胆汁酸は肝細胞においてコレステロールより生成される.一次胆汁酸であるコール酸(CA),ケノデオキシコール酸(CDCA)と,これらが腸内細菌によって脱水酸化されて生ずる二次胆汁酸であるデオキシコール酸(DCA),リトコール酸(LCA)があり,さらにウルソデオキシコール酸(UDCA)が存在する.これら5種類の胆汁酸には,おのおの遊離型,グリシン抱含型,タウリン抱合型の3型が存在するため,合計15分画の胆汁酸抱合体分画に分けられる.胆汁酸は十二指腸に分泌後,脂肪の消化吸収に重要な役割を果たし,回腸末端から再吸収され門脈を経て肝に至り,腸肝循環を繰り返している.そのため,胆汁酸は健常者の血中に微量存在するが,肝での輸送障害・胆汁うっ滞などに際し腸肝循環が破綻するとき,血中に増加する.

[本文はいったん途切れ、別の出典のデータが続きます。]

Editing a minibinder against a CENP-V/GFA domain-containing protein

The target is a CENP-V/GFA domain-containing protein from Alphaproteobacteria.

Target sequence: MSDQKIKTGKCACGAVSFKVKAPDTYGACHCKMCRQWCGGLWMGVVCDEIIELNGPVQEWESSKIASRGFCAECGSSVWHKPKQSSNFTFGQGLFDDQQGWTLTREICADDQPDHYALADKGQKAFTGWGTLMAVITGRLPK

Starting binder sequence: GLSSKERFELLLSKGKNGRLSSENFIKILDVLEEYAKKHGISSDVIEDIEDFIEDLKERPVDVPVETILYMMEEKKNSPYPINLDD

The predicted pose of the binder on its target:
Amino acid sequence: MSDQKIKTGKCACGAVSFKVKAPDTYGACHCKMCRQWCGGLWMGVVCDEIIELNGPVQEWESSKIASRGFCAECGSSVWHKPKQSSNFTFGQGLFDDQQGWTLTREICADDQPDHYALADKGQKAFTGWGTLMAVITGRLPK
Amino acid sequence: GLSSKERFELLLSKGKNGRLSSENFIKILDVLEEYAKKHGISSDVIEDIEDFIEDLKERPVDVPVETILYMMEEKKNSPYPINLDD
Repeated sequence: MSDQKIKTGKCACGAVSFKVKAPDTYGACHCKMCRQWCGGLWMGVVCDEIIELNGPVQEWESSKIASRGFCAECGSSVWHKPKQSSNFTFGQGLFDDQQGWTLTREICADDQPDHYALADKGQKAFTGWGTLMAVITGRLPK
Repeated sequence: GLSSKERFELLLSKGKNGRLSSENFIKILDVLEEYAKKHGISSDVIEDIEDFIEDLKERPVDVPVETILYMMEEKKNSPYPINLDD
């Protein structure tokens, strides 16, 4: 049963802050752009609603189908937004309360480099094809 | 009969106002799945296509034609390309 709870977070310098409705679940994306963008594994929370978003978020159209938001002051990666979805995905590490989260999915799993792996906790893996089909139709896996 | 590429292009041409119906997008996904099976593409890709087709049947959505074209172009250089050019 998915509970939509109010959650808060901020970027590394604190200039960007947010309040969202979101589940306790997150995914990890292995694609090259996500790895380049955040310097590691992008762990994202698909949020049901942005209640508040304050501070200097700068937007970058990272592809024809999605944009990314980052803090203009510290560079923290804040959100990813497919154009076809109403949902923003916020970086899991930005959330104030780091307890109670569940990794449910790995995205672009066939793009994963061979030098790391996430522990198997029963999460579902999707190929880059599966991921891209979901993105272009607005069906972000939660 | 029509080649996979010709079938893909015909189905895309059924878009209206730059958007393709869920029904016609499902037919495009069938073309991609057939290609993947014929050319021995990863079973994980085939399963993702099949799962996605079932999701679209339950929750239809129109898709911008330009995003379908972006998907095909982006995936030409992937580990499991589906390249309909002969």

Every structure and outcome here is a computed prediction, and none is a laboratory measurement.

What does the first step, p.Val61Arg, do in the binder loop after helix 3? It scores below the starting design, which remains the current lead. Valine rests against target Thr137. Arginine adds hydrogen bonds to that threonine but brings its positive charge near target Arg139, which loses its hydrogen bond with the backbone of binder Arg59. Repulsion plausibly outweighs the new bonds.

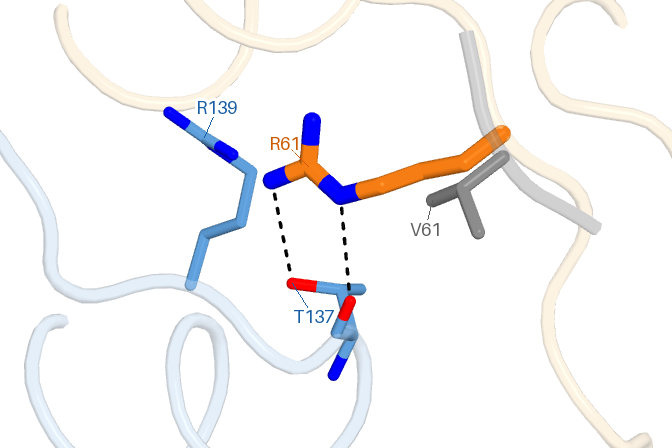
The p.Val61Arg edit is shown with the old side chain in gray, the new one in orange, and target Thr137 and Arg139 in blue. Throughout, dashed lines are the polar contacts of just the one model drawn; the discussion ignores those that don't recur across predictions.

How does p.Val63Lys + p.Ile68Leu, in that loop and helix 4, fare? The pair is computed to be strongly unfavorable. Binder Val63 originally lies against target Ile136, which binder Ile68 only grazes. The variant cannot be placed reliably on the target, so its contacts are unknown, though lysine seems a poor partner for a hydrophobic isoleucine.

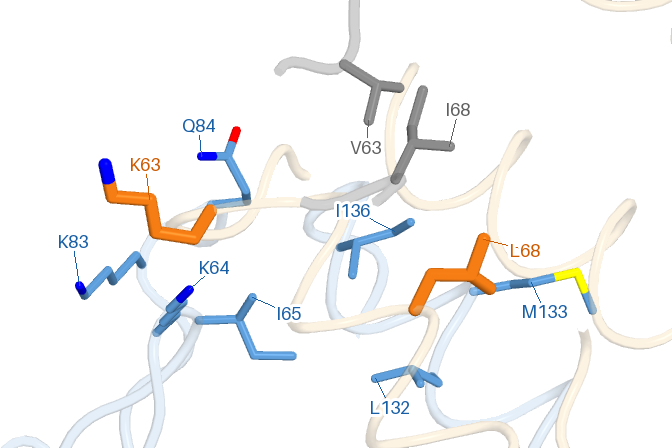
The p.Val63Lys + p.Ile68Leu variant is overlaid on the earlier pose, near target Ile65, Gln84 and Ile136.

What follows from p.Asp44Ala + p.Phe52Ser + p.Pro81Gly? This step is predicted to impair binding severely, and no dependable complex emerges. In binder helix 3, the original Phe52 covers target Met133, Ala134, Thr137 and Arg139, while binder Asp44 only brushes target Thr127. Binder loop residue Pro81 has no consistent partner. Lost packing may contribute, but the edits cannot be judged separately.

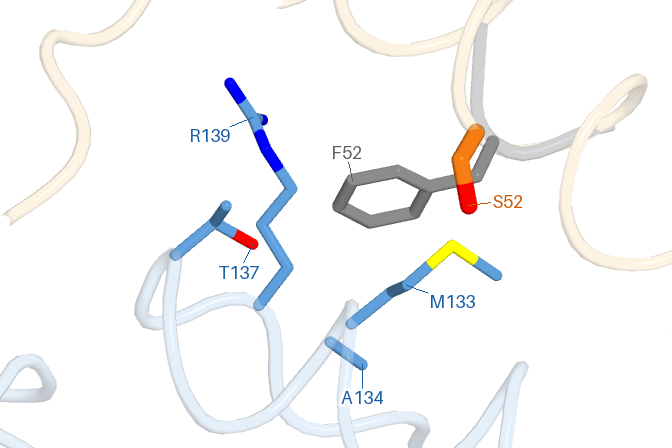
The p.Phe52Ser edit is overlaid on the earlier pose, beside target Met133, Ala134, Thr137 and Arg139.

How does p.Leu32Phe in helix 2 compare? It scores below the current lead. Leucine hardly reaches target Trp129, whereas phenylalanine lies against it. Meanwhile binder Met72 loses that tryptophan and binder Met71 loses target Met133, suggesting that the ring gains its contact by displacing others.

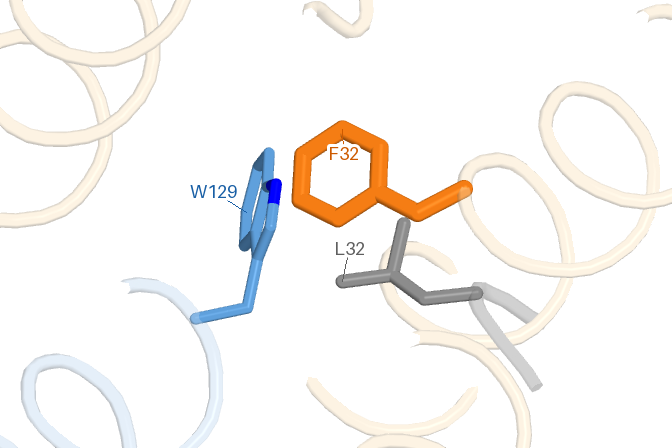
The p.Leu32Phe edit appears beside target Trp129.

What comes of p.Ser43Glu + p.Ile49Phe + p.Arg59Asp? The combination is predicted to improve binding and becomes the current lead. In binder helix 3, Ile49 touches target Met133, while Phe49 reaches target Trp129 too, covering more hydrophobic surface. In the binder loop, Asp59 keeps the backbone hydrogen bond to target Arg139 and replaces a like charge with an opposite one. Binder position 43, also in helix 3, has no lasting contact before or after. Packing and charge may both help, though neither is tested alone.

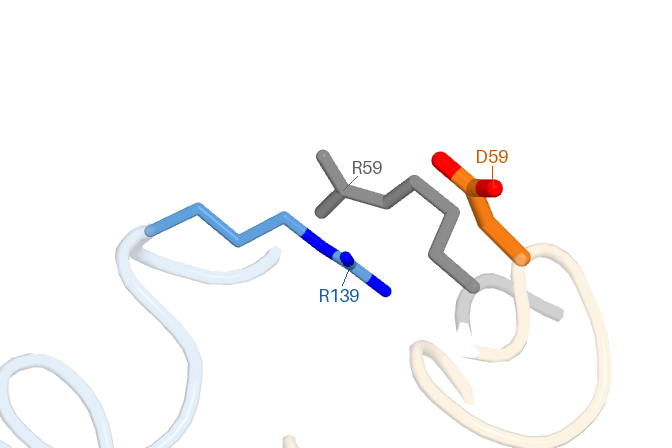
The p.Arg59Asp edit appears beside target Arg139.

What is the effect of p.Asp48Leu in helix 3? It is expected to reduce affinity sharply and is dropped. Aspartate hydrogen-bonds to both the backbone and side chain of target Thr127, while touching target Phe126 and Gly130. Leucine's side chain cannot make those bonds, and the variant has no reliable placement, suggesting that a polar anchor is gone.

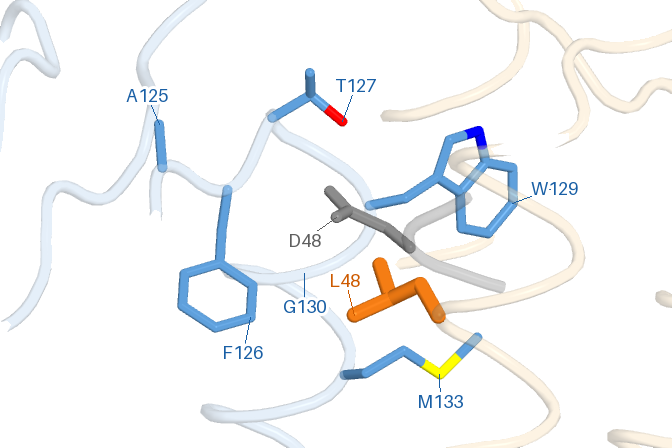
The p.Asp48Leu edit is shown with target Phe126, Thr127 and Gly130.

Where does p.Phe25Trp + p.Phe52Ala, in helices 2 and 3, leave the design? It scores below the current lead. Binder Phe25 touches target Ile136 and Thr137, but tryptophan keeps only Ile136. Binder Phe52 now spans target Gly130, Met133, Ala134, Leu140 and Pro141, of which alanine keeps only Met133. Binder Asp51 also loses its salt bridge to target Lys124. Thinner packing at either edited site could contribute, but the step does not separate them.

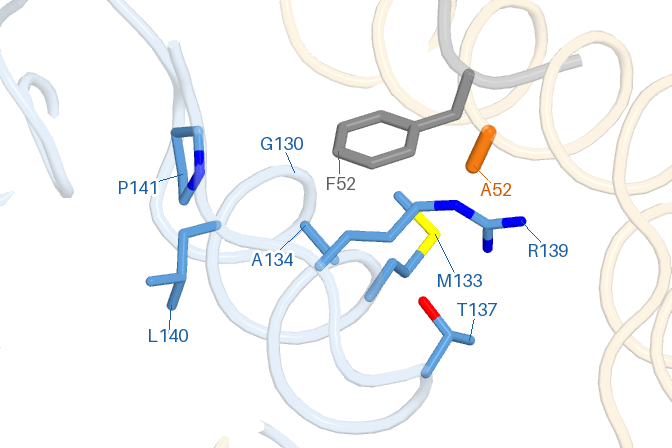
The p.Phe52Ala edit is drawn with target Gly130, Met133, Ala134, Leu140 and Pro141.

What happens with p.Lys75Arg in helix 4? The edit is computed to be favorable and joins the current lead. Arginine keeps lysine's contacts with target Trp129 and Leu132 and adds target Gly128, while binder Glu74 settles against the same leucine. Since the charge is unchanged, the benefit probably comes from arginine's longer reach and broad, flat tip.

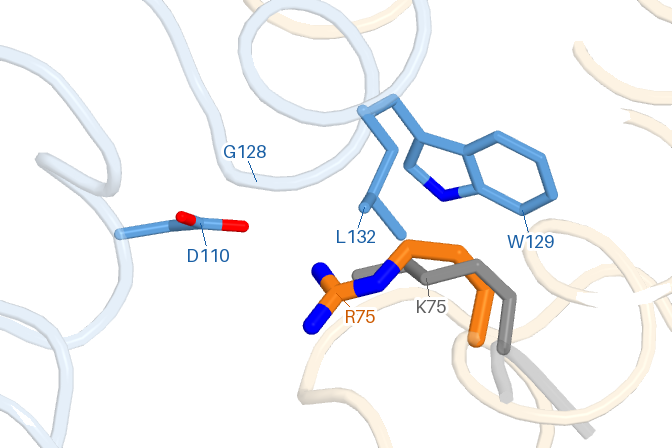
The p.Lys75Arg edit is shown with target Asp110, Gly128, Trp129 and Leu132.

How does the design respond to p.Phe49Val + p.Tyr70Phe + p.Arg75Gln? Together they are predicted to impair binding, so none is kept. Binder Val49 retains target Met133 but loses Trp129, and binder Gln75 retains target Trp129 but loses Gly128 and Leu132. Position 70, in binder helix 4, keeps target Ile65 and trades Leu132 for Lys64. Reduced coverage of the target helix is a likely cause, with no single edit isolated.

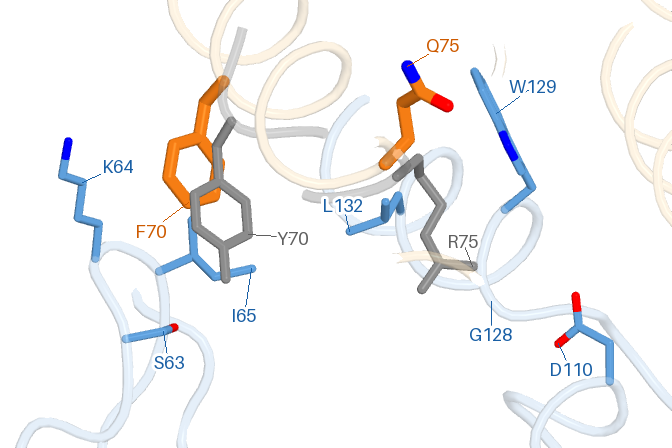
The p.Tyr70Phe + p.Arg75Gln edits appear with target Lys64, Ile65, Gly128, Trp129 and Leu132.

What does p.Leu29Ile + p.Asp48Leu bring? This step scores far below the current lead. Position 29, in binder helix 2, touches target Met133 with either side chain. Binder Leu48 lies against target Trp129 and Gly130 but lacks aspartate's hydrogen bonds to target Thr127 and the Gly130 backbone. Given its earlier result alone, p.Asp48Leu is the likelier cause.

pH,PaCO2,PaO2,SaO2,HCO3-,baseexcess(BE)は,血液ガス検査と呼ばれ,バイタルサインをみるための基本的検査であり緊急検査として頻用される.
臨床的意義は,呼吸・循環機能,末梢でのガス交換,細胞代謝,酸塩基平衡の評価を行うことにある(図1).したがって,呼吸器,循環器,腎臓などの臓器障害のほか,血流やヘモグロビン,重炭酸緩衝系などの血液成分の変化でも異常値を呈する.このように血液ガスには種々の因子が絡み合っているが,検査データの判読には,ガス交換をみる呼吸.循環系と酸塩基平衡に分けると病態を把握しやすい(表1).前者の評価はPaCO2,PaO2,SaO2,後者の評価はpH,PaCO2,HCO3-,BEで行う.